--- MATERIAL TO PROCESS ---

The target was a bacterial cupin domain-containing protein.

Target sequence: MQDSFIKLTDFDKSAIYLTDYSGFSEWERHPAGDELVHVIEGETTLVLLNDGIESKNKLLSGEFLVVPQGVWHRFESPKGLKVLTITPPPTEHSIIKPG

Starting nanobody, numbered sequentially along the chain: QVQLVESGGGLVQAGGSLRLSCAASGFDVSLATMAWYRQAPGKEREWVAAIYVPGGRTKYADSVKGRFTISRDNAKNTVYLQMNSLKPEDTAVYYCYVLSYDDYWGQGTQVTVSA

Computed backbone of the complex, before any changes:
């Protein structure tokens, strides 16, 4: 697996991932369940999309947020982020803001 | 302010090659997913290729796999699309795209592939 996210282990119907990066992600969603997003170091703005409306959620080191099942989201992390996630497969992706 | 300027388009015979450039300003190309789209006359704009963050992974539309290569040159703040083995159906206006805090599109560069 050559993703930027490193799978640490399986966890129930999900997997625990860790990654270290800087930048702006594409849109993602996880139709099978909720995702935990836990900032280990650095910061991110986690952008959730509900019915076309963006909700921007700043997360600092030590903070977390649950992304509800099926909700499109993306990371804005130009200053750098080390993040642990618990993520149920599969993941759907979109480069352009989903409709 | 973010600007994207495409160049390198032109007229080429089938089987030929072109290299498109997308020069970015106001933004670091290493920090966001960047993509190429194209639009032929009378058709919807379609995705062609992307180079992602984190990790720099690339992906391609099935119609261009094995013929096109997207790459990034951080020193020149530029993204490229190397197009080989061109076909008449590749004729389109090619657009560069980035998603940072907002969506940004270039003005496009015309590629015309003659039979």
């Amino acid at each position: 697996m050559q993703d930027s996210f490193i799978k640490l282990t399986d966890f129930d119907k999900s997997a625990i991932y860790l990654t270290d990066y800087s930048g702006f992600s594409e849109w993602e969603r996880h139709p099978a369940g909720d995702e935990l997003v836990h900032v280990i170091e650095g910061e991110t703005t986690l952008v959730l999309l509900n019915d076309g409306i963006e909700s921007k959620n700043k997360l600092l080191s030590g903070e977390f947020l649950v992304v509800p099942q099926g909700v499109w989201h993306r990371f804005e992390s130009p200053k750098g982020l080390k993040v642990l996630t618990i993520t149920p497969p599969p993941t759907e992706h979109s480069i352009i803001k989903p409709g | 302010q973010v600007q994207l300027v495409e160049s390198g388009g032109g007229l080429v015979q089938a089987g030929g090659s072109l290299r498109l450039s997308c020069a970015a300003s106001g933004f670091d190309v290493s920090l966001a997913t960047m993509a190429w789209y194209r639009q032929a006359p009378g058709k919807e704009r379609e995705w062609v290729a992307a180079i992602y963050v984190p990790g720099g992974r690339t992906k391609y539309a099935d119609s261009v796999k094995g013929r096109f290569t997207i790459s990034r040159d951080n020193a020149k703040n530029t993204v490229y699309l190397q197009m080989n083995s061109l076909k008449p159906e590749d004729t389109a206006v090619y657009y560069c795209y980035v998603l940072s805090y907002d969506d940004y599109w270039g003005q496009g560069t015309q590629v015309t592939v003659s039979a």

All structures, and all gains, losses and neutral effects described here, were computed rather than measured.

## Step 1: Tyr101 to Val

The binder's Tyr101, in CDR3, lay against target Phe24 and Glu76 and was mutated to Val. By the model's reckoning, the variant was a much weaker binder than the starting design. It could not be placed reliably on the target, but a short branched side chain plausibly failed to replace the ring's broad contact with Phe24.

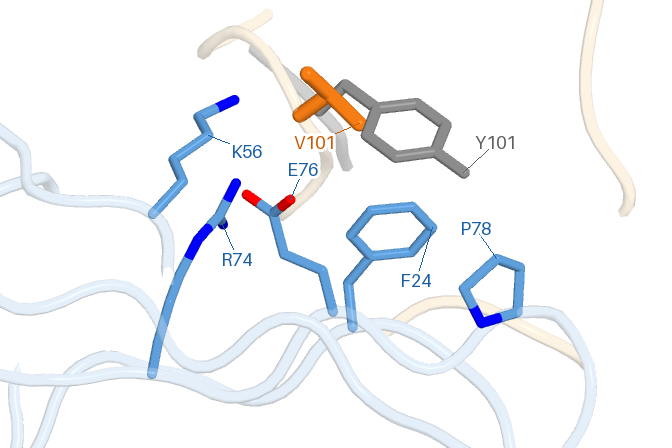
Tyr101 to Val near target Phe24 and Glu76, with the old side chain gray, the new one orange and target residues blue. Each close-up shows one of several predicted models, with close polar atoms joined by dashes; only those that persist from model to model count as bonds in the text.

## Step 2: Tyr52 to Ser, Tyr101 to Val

---
--- MATERIAL TO PROCESS ---

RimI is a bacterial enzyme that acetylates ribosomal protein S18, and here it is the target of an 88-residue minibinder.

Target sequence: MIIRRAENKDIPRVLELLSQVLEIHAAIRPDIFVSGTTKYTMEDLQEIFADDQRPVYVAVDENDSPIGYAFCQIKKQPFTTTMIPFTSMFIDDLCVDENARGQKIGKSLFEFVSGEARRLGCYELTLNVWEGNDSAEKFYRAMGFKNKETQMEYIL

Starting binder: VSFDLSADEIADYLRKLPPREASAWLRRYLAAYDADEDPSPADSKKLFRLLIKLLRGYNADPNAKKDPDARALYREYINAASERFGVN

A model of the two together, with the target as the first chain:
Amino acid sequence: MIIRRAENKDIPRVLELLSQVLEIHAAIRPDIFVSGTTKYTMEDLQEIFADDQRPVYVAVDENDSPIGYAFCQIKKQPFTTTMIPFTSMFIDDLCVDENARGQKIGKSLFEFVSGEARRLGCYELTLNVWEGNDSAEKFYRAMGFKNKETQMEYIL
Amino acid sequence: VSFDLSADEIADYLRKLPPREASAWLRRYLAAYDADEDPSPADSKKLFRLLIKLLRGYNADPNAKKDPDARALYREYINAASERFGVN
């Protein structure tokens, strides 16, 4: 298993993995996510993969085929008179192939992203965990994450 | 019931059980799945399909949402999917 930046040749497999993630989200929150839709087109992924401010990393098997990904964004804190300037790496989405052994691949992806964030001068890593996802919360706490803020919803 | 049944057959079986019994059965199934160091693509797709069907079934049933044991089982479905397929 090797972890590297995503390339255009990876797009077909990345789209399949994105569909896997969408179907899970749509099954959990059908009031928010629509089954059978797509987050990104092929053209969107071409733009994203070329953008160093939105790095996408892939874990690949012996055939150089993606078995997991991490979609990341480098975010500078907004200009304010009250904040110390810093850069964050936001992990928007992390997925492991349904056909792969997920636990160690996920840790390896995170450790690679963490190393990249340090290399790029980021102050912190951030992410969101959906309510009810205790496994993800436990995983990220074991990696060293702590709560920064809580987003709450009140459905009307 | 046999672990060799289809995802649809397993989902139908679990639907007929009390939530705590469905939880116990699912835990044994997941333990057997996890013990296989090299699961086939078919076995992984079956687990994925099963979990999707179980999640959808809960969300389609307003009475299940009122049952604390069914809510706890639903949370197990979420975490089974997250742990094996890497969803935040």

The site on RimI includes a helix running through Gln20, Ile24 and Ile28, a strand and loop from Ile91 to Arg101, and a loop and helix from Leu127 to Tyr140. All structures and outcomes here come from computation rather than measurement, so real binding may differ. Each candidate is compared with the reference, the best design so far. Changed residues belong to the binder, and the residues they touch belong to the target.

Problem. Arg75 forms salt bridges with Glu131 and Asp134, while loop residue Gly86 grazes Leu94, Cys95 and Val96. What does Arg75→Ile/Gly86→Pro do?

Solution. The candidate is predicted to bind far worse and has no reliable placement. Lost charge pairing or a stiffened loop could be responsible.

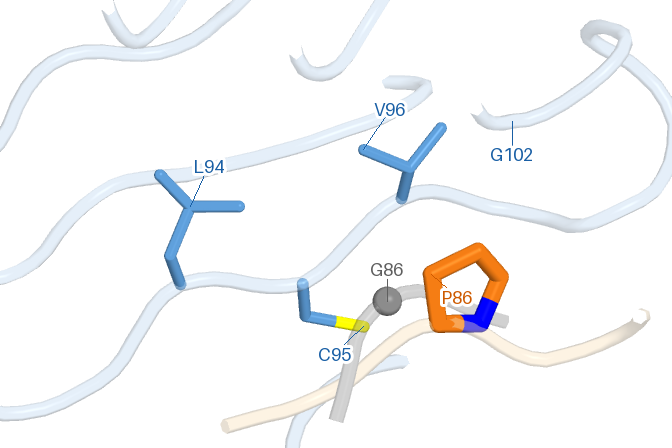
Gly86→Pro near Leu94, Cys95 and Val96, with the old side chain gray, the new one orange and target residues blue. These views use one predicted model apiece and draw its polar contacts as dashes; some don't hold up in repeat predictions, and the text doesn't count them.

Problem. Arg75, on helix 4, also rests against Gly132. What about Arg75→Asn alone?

---

ABOUT THIS TASK - With the pictures removed, print only the lines starting at the line that has "Solution. The candidate" and ending at the line that has "Problem. Arg75, on", both ends included, exactly as they stand above.

ANSWER SPACE -
Solution. The candidate is predicted to bind far worse and has no reliable placement. Lost charge pairing or a stiffened loop could be responsible.

Gly86→Pro near Leu94, Cys95 and Val96, with the old side chain gray, the new one orange and target residues blue. These views use one predicted model apiece and draw its polar contacts as dashes; some don't hold up in repeat predictions, and the text doesn't count them.

Problem. Arg75, on helix 4, also rests against Gly132. What about Arg75→Asn alone?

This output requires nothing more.